1: Need to Understand Road Map – “Know Where You are Going;” It is More Than Having a Good Plan

Having a comprehensive estate plan is important, but understanding the roadmap is crucial. It is essential to have a clear vision of your goals and how your estate plan will achieve them. This means not only creating documents like wills and trusts but also understanding how these elements work together to fulfill your wishes. Knowing where you are going ensures that your plan is more than just a set of documents—it is a strategic guide to achieving your long-term objectives.

2: Need to Keep Estate Plan Updated – “Maintenance and Repair”

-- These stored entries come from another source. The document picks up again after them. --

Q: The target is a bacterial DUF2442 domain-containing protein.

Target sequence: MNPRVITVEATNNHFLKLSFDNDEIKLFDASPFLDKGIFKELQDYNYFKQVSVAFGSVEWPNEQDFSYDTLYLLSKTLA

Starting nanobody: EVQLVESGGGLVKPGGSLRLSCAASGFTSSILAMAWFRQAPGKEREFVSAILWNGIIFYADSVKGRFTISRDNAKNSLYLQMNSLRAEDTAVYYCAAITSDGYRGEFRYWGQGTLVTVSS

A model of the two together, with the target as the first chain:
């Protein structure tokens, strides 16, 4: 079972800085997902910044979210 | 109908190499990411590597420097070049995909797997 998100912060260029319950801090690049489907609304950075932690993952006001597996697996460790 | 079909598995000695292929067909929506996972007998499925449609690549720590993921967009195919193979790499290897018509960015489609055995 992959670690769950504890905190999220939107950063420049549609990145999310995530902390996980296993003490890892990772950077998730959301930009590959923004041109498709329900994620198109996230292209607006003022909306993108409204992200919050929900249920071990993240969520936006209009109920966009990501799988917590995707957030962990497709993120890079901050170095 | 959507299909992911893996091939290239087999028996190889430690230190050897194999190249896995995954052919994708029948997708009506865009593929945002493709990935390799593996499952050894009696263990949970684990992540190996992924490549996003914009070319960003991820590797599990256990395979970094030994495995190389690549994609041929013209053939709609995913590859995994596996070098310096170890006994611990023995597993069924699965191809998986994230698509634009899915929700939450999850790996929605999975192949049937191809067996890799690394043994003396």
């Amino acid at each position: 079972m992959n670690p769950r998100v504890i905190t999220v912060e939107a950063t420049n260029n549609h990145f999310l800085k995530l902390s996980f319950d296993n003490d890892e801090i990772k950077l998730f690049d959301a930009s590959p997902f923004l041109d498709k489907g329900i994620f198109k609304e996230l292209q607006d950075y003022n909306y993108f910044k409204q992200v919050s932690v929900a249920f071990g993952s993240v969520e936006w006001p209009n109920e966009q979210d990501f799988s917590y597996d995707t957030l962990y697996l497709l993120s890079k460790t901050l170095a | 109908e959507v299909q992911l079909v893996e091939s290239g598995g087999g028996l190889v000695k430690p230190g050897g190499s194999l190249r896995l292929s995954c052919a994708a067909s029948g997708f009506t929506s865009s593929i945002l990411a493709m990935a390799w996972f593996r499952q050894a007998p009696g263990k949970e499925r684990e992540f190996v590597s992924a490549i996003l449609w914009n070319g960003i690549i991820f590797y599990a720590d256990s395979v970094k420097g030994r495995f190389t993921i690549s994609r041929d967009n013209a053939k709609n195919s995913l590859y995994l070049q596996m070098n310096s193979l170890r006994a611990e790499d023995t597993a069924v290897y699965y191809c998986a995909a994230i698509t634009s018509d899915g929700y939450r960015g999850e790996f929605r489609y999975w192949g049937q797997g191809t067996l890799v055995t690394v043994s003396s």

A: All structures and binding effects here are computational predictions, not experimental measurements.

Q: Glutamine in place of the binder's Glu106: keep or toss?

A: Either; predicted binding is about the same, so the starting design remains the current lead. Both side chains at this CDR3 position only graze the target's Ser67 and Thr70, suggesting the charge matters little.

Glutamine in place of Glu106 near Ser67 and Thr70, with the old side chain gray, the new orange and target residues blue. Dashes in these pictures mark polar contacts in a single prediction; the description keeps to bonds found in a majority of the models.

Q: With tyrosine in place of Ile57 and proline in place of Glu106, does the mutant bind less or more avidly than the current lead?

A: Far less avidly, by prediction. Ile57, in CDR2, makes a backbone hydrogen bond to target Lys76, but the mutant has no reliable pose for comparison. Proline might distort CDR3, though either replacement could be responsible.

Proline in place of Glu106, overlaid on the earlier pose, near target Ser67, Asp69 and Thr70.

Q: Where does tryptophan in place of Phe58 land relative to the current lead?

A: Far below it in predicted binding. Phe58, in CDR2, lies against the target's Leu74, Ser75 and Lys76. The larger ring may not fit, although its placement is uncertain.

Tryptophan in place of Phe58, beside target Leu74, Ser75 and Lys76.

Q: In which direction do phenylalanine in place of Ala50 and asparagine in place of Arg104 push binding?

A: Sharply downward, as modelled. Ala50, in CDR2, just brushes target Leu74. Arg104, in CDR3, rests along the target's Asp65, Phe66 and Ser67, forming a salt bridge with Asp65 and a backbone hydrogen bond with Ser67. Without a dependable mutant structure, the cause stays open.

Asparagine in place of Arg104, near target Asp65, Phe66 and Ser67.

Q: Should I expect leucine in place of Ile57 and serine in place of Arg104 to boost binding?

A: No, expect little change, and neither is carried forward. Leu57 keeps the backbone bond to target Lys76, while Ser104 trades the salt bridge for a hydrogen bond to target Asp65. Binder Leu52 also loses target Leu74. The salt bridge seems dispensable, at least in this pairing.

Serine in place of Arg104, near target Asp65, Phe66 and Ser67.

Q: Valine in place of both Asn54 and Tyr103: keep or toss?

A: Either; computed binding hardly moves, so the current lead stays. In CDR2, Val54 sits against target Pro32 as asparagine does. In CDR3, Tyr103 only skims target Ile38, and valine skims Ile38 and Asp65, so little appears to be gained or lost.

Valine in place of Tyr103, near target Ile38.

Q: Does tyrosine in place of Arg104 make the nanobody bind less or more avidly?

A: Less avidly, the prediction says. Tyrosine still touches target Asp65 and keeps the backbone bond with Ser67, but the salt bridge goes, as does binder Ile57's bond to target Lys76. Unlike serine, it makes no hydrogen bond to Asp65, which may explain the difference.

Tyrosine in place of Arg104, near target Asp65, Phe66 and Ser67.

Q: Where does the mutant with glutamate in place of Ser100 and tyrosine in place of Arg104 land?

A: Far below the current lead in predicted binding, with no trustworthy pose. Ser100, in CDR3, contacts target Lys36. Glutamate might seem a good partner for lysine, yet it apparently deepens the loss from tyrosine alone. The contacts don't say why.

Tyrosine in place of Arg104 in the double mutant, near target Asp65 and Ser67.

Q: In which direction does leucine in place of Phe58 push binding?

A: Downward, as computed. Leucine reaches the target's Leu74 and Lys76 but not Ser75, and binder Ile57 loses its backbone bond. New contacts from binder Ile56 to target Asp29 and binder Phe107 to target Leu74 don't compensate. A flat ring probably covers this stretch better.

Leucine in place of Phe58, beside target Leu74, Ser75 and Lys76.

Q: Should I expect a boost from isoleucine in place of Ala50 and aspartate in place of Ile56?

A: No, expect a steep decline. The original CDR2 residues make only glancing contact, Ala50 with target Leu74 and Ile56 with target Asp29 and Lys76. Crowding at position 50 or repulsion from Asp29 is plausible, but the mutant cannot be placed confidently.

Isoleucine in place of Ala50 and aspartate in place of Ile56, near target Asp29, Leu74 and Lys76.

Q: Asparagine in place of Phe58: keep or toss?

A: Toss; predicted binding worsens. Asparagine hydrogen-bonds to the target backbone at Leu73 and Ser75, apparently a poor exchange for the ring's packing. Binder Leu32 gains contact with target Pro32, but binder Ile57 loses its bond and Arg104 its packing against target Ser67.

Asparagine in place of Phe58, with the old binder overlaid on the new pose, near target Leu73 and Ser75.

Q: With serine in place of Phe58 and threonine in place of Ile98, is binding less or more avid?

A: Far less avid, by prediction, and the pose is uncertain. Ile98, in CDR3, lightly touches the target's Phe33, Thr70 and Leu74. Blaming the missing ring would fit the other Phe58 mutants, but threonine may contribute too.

Just as a car requires regular maintenance, your estate plan needs periodic updates and repairs. Life changes such as marriages, divorces, births, deaths, and changes in financial status can all impact your plan. Regularly reviewing and updating your plan ensures that it remains effective and aligned with your current situation and goals. Keeping your estate plan updated is akin to performing necessary maintenance to avoid unexpected breakdowns and ensure a smooth journey for your loved ones.

3: Need for an Advisory Team – “Road-Side Service”

An effective estate plan often requires the expertise of a team of advisors, including attorneys, financial planners, and tax professionals. These advisors provide the necessary road-side service to help navigate complex legal and financial issues, offer strategic advice, and ensure that all aspects of your estate plan are properly executed. Having an advisory team ensures that you have the support and guidance needed to address any issues that arise along the way, much like having a reliable road-side service during a long trip. As an added benefit, this advisory team can stay in place to provide much-needed stability and guidance to loved ones in the days, months, and years following your passing.

By understanding the roadmap, keeping your plan updated, and having a solid advisory team, you can ensure that your estate planning is well-prepared for the long haul. This comprehensive approach provides peace of mind and ensures that your desires are honored, and your loved ones are taken care of, no matter what lies ahead.